• _EXTRACTED INFORMATION_:
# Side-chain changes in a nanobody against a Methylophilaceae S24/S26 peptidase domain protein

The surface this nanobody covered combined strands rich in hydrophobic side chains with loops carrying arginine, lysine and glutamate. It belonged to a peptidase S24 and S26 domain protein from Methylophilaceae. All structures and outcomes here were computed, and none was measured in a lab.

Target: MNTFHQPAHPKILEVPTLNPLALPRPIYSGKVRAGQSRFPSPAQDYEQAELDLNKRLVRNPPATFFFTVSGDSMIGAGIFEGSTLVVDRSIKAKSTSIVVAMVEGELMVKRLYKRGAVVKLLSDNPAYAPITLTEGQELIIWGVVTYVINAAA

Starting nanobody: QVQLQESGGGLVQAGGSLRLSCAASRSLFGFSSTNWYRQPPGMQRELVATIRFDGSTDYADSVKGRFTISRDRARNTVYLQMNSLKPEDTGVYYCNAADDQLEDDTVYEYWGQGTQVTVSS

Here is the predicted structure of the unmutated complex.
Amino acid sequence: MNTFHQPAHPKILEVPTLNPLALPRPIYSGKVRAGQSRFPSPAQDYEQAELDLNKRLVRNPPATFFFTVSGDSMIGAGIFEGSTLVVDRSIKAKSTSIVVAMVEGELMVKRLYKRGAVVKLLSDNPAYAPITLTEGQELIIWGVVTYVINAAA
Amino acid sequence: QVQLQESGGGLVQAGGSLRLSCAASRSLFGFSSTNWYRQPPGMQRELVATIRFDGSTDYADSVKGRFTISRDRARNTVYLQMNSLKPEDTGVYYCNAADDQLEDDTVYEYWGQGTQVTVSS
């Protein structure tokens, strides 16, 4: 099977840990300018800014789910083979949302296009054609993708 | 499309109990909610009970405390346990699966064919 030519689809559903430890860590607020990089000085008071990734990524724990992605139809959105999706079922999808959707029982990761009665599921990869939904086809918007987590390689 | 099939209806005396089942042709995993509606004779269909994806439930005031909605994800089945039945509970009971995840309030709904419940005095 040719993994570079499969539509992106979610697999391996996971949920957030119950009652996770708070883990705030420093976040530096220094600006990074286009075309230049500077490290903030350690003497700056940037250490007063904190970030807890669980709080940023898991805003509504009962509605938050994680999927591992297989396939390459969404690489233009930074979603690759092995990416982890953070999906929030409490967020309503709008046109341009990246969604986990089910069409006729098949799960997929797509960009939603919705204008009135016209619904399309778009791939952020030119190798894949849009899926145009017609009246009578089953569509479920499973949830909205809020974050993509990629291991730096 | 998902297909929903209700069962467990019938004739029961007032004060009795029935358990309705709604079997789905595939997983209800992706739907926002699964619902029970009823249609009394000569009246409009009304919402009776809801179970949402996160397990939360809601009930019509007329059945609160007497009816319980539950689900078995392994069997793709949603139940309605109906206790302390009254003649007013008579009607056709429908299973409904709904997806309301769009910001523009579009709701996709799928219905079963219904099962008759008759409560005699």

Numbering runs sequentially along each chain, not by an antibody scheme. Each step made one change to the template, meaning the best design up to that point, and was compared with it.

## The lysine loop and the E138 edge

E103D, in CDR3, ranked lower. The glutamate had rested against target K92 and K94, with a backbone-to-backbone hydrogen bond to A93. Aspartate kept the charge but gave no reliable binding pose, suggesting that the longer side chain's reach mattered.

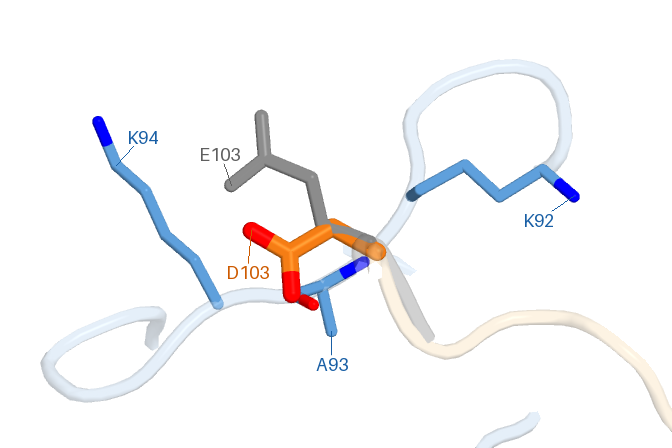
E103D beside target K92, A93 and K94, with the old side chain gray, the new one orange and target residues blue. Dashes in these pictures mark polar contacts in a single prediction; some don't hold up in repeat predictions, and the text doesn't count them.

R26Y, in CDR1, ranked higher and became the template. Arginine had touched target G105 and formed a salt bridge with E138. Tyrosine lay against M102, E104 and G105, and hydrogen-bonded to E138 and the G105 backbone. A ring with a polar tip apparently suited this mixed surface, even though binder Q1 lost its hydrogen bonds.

• _AIM OF THE EXERCISE_: Where a picture appears, omit it, and otherwise retype the material exactly.

• _EXERCISE OUTPUT_:
# Side-chain changes in a nanobody against a Methylophilaceae S24/S26 peptidase domain protein

The surface this nanobody covered combined strands rich in hydrophobic side chains with loops carrying arginine, lysine and glutamate. It belonged to a peptidase S24 and S26 domain protein from Methylophilaceae. All structures and outcomes here were computed, and none was measured in a lab.

Target: MNTFHQPAHPKILEVPTLNPLALPRPIYSGKVRAGQSRFPSPAQDYEQAELDLNKRLVRNPPATFFFTVSGDSMIGAGIFEGSTLVVDRSIKAKSTSIVVAMVEGELMVKRLYKRGAVVKLLSDNPAYAPITLTEGQELIIWGVVTYVINAAA

Starting nanobody: QVQLQESGGGLVQAGGSLRLSCAASRSLFGFSSTNWYRQPPGMQRELVATIRFDGSTDYADSVKGRFTISRDRARNTVYLQMNSLKPEDTGVYYCNAADDQLEDDTVYEYWGQGTQVTVSS

Here is the predicted structure of the unmutated complex.
Amino acid sequence: MNTFHQPAHPKILEVPTLNPLALPRPIYSGKVRAGQSRFPSPAQDYEQAELDLNKRLVRNPPATFFFTVSGDSMIGAGIFEGSTLVVDRSIKAKSTSIVVAMVEGELMVKRLYKRGAVVKLLSDNPAYAPITLTEGQELIIWGVVTYVINAAA
Amino acid sequence: QVQLQESGGGLVQAGGSLRLSCAASRSLFGFSSTNWYRQPPGMQRELVATIRFDGSTDYADSVKGRFTISRDRARNTVYLQMNSLKPEDTGVYYCNAADDQLEDDTVYEYWGQGTQVTVSS
């Protein structure tokens, strides 16, 4: 099977840990300018800014789910083979949302296009054609993708 | 499309109990909610009970405390346990699966064919 030519689809559903430890860590607020990089000085008071990734990524724990992605139809959105999706079922999808959707029982990761009665599921990869939904086809918007987590390689 | 099939209806005396089942042709995993509606004779269909994806439930005031909605994800089945039945509970009971995840309030709904419940005095 040719993994570079499969539509992106979610697999391996996971949920957030119950009652996770708070883990705030420093976040530096220094600006990074286009075309230049500077490290903030350690003497700056940037250490007063904190970030807890669980709080940023898991805003509504009962509605938050994680999927591992297989396939390459969404690489233009930074979603690759092995990416982890953070999906929030409490967020309503709008046109341009990246969604986990089910069409006729098949799960997929797509960009939603919705204008009135016209619904399309778009791939952020030119190798894949849009899926145009017609009246009578089953569509479920499973949830909205809020974050993509990629291991730096 | 998902297909929903209700069962467990019938004739029961007032004060009795029935358990309705709604079997789905595939997983209800992706739907926002699964619902029970009823249609009394000569009246409009009304919402009776809801179970949402996160397990939360809601009930019509007329059945609160007497009816319980539950689900078995392994069997793709949603139940309605109906206790302390009254003649007013008579009607056709429908299973409904709904997806309301769009910001523009579009709701996709799928219905079963219904099962008759008759409560005699």

Numbering runs sequentially along each chain, not by an antibody scheme. Each step made one change to the template, meaning the best design up to that point, and was compared with it.

## The lysine loop and the E138 edge

E103D, in CDR3, ranked lower. The glutamate had rested against target K92 and K94, with a backbone-to-backbone hydrogen bond to A93. Aspartate kept the charge but gave no reliable binding pose, suggesting that the longer side chain's reach mattered.

E103D beside target K92, A93 and K94, with the old side chain gray, the new one orange and target residues blue. Dashes in these pictures mark polar contacts in a single prediction; some don't hold up in repeat predictions, and the text doesn't count them.

R26Y, in CDR1, ranked higher and became the template. Arginine had touched target G105 and formed a salt bridge with E138. Tyrosine lay against M102, E104 and G105, and hydrogen-bonded to E138 and the G105 backbone. A ring with a polar tip apparently suited this mixed surface, even though binder Q1 lost its hydrogen bonds.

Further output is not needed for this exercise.